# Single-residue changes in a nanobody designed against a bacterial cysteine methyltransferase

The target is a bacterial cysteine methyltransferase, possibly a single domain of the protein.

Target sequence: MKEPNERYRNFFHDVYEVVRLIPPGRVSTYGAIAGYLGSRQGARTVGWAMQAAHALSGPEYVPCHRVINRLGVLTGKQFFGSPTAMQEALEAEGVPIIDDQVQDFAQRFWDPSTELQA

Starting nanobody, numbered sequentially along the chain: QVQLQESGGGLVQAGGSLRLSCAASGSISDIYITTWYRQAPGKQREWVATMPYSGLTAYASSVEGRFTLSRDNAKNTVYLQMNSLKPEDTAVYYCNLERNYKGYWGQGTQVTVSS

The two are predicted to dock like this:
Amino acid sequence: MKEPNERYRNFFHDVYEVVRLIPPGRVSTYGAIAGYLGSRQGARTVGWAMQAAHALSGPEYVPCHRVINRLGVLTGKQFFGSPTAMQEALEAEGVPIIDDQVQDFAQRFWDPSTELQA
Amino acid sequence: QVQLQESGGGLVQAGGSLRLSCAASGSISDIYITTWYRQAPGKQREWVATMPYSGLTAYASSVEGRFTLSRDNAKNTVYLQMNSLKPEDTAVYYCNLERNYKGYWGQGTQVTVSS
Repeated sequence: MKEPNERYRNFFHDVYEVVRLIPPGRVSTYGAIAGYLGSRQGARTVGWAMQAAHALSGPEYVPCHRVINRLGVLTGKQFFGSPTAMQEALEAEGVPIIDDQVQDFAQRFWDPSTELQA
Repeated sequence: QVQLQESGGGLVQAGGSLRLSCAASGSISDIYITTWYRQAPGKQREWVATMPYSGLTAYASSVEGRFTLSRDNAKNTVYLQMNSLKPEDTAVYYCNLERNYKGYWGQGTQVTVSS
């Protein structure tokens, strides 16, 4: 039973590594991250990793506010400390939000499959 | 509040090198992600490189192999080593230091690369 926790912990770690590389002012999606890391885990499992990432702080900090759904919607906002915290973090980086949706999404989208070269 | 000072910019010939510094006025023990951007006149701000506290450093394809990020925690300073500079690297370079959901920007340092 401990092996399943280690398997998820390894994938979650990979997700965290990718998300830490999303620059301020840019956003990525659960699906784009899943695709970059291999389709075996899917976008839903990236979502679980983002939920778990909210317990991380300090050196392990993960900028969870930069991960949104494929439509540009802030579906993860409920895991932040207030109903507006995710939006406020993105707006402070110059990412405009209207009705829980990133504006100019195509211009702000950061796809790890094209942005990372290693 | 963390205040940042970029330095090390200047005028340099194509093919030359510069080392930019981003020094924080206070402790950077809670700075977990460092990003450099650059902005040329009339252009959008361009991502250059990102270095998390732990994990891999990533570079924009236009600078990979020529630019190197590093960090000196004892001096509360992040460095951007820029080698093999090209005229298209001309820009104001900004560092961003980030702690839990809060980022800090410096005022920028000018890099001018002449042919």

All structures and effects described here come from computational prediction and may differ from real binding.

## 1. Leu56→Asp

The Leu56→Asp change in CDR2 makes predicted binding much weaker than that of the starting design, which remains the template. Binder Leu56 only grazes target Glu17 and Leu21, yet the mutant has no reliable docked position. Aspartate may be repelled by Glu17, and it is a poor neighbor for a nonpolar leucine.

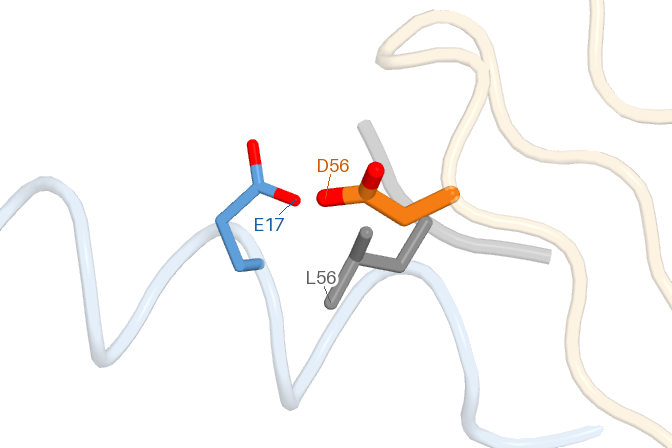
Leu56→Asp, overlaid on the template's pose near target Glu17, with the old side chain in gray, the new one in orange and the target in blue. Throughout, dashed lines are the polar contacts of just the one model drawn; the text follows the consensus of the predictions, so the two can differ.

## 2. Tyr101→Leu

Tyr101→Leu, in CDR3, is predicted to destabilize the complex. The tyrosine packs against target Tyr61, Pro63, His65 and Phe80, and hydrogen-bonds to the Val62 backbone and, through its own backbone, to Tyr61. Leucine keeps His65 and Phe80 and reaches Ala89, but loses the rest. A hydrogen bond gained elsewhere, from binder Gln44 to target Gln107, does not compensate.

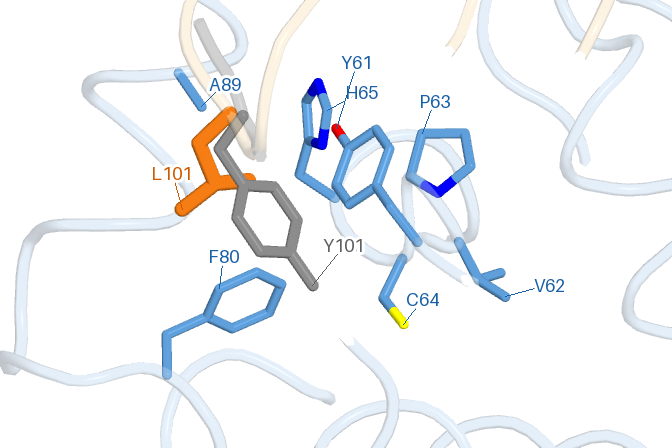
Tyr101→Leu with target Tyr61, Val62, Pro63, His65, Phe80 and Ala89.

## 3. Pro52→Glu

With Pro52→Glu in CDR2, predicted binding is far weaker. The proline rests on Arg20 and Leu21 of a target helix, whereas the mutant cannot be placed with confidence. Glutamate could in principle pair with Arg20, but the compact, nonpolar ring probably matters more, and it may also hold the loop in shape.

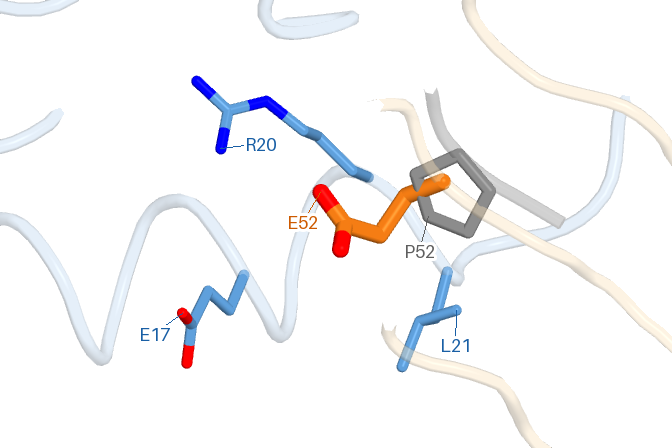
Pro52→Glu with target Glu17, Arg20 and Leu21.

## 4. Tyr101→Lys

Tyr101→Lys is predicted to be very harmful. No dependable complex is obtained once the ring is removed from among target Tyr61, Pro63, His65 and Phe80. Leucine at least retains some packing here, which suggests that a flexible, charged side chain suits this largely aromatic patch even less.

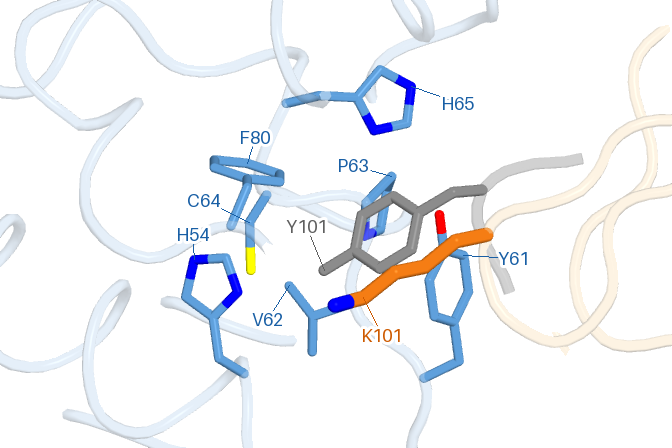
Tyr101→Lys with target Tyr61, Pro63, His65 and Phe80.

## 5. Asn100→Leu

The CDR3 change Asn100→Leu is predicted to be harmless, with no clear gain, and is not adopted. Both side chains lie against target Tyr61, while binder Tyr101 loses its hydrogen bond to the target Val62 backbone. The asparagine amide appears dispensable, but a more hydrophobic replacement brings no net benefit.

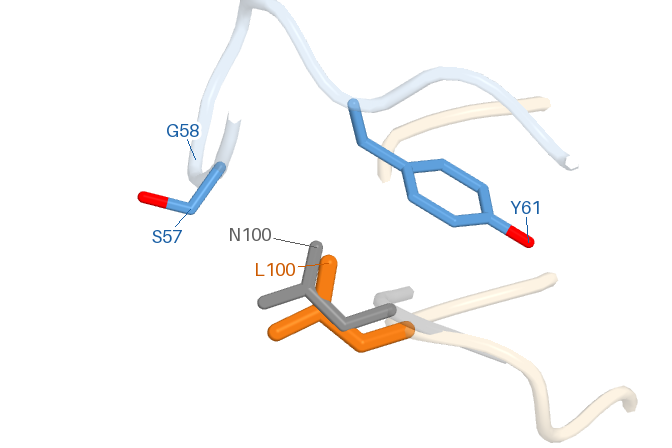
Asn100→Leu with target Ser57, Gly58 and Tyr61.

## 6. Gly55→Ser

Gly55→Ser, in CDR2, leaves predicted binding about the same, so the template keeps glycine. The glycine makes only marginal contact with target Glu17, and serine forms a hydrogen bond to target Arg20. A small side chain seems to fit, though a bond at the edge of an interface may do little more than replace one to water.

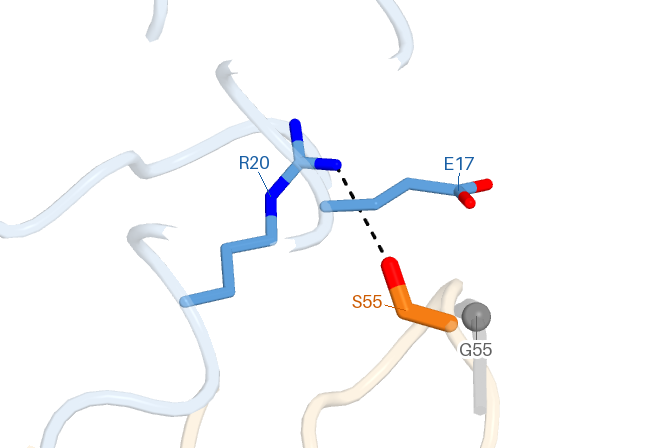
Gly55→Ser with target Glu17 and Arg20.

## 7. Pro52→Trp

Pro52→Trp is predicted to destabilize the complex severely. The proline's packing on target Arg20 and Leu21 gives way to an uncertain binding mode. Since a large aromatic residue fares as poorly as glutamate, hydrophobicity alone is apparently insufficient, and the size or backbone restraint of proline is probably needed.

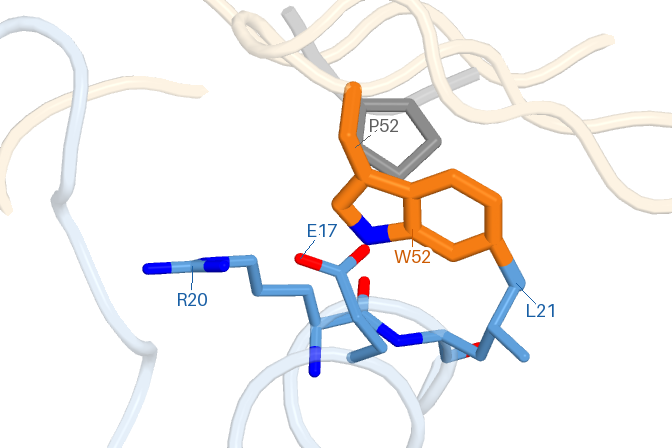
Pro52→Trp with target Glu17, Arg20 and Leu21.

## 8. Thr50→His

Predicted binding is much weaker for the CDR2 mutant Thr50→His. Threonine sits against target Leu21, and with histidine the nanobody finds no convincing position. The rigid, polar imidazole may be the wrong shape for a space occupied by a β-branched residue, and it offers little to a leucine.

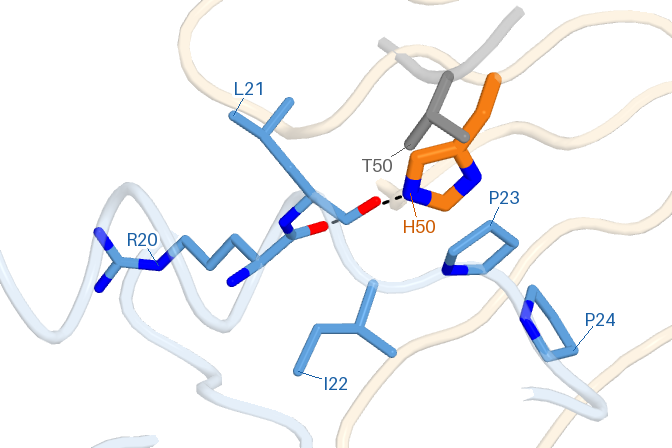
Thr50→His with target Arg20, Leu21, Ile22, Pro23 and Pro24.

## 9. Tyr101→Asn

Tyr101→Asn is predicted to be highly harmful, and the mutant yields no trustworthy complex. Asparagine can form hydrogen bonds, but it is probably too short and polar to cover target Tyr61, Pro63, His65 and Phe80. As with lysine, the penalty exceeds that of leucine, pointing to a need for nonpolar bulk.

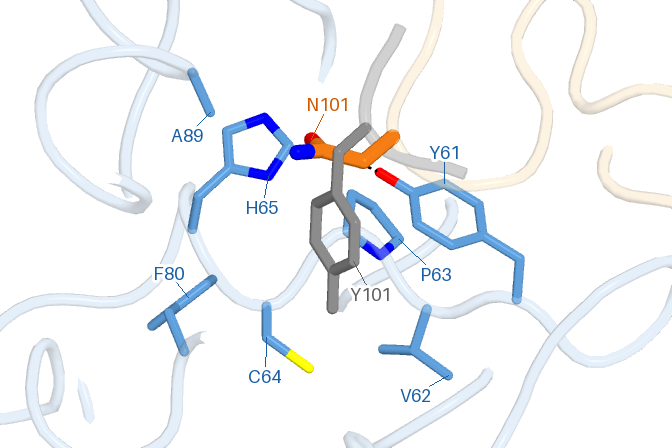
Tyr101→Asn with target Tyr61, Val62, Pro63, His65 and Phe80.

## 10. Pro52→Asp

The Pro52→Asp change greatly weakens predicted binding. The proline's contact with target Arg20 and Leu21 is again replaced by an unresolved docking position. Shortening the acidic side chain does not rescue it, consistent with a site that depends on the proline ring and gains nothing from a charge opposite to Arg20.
================================
_Task to carry out:_ Would you restate the records above word for word and exclude the pictures?

_Result:_
# Single-residue changes in a nanobody designed against a bacterial cysteine methyltransferase

The target is a bacterial cysteine methyltransferase, possibly a single domain of the protein.

Target sequence: MKEPNERYRNFFHDVYEVVRLIPPGRVSTYGAIAGYLGSRQGARTVGWAMQAAHALSGPEYVPCHRVINRLGVLTGKQFFGSPTAMQEALEAEGVPIIDDQVQDFAQRFWDPSTELQA

Starting nanobody, numbered sequentially along the chain: QVQLQESGGGLVQAGGSLRLSCAASGSISDIYITTWYRQAPGKQREWVATMPYSGLTAYASSVEGRFTLSRDNAKNTVYLQMNSLKPEDTAVYYCNLERNYKGYWGQGTQVTVSS

The two are predicted to dock like this:
Amino acid sequence: MKEPNERYRNFFHDVYEVVRLIPPGRVSTYGAIAGYLGSRQGARTVGWAMQAAHALSGPEYVPCHRVINRLGVLTGKQFFGSPTAMQEALEAEGVPIIDDQVQDFAQRFWDPSTELQA
Amino acid sequence: QVQLQESGGGLVQAGGSLRLSCAASGSISDIYITTWYRQAPGKQREWVATMPYSGLTAYASSVEGRFTLSRDNAKNTVYLQMNSLKPEDTAVYYCNLERNYKGYWGQGTQVTVSS
Repeated sequence: MKEPNERYRNFFHDVYEVVRLIPPGRVSTYGAIAGYLGSRQGARTVGWAMQAAHALSGPEYVPCHRVINRLGVLTGKQFFGSPTAMQEALEAEGVPIIDDQVQDFAQRFWDPSTELQA
Repeated sequence: QVQLQESGGGLVQAGGSLRLSCAASGSISDIYITTWYRQAPGKQREWVATMPYSGLTAYASSVEGRFTLSRDNAKNTVYLQMNSLKPEDTAVYYCNLERNYKGYWGQGTQVTVSS
């Protein structure tokens, strides 16, 4: 039973590594991250990793506010400390939000499959 | 509040090198992600490189192999080593230091690369 926790912990770690590389002012999606890391885990499992990432702080900090759904919607906002915290973090980086949706999404989208070269 | 000072910019010939510094006025023990951007006149701000506290450093394809990020925690300073500079690297370079959901920007340092 401990092996399943280690398997998820390894994938979650990979997700965290990718998300830490999303620059301020840019956003990525659960699906784009899943695709970059291999389709075996899917976008839903990236979502679980983002939920778990909210317990991380300090050196392990993960900028969870930069991960949104494929439509540009802030579906993860409920895991932040207030109903507006995710939006406020993105707006402070110059990412405009209207009705829980990133504006100019195509211009702000950061796809790890094209942005990372290693 | 963390205040940042970029330095090390200047005028340099194509093919030359510069080392930019981003020094924080206070402790950077809670700075977990460092990003450099650059902005040329009339252009959008361009991502250059990102270095998390732990994990891999990533570079924009236009600078990979020529630019190197590093960090000196004892001096509360992040460095951007820029080698093999090209005229298209001309820009104001900004560092961003980030702690839990809060980022800090410096005022920028000018890099001018002449042919």

All structures and effects described here come from computational prediction and may differ from real binding.

## 1. Leu56→Asp

The Leu56→Asp change in CDR2 makes predicted binding much weaker than that of the starting design, which remains the template. Binder Leu56 only grazes target Glu17 and Leu21, yet the mutant has no reliable docked position. Aspartate may be repelled by Glu17, and it is a poor neighbor for a nonpolar leucine.

Leu56→Asp, overlaid on the template's pose near target Glu17, with the old side chain in gray, the new one in orange and the target in blue. Throughout, dashed lines are the polar contacts of just the one model drawn; the text follows the consensus of the predictions, so the two can differ.

## 2. Tyr101→Leu

Tyr101→Leu, in CDR3, is predicted to destabilize the complex. The tyrosine packs against target Tyr61, Pro63, His65 and Phe80, and hydrogen-bonds to the Val62 backbone and, through its own backbone, to Tyr61. Leucine keeps His65 and Phe80 and reaches Ala89, but loses the rest. A hydrogen bond gained elsewhere, from binder Gln44 to target Gln107, does not compensate.

Tyr101→Leu with target Tyr61, Val62, Pro63, His65, Phe80 and Ala89.

## 3. Pro52→Glu

With Pro52→Glu in CDR2, predicted binding is far weaker. The proline rests on Arg20 and Leu21 of a target helix, whereas the mutant cannot be placed with confidence. Glutamate could in principle pair with Arg20, but the compact, nonpolar ring probably matters more, and it may also hold the loop in shape.

Pro52→Glu with target Glu17, Arg20 and Leu21.

## 4. Tyr101→Lys

Tyr101→Lys is predicted to be very harmful. No dependable complex is obtained once the ring is removed from among target Tyr61, Pro63, His65 and Phe80. Leucine at least retains some packing here, which suggests that a flexible, charged side chain suits this largely aromatic patch even less.

Tyr101→Lys with target Tyr61, Pro63, His65 and Phe80.

## 5. Asn100→Leu

The CDR3 change Asn100→Leu is predicted to be harmless, with no clear gain, and is not adopted. Both side chains lie against target Tyr61, while binder Tyr101 loses its hydrogen bond to the target Val62 backbone. The asparagine amide appears dispensable, but a more hydrophobic replacement brings no net benefit.

Asn100→Leu with target Ser57, Gly58 and Tyr61.

## 6. Gly55→Ser

Gly55→Ser, in CDR2, leaves predicted binding about the same, so the template keeps glycine. The glycine makes only marginal contact with target Glu17, and serine forms a hydrogen bond to target Arg20. A small side chain seems to fit, though a bond at the edge of an interface may do little more than replace one to water.

Gly55→Ser with target Glu17 and Arg20.

## 7. Pro52→Trp

Pro52→Trp is predicted to destabilize the complex severely. The proline's packing on target Arg20 and Leu21 gives way to an uncertain binding mode. Since a large aromatic residue fares as poorly as glutamate, hydrophobicity alone is apparently insufficient, and the size or backbone restraint of proline is probably needed.

Pro52→Trp with target Glu17, Arg20 and Leu21.

## 8. Thr50→His

Predicted binding is much weaker for the CDR2 mutant Thr50→His. Threonine sits against target Leu21, and with histidine the nanobody finds no convincing position. The rigid, polar imidazole may be the wrong shape for a space occupied by a β-branched residue, and it offers little to a leucine.

Thr50→His with target Arg20, Leu21, Ile22, Pro23 and Pro24.

## 9. Tyr101→Asn

Tyr101→Asn is predicted to be highly harmful, and the mutant yields no trustworthy complex. Asparagine can form hydrogen bonds, but it is probably too short and polar to cover target Tyr61, Pro63, His65 and Phe80. As with lysine, the penalty exceeds that of leucine, pointing to a need for nonpolar bulk.

Tyr101→Asn with target Tyr61, Val62, Pro63, His65 and Phe80.

## 10. Pro52→Asp

The Pro52→Asp change greatly weakens predicted binding. The proline's contact with target Arg20 and Leu21 is again replaced by an unresolved docking position. Shortening the acidic side chain does not rescue it, consistent with a site that depends on the proline ring and gains nothing from a charge opposite to Arg20.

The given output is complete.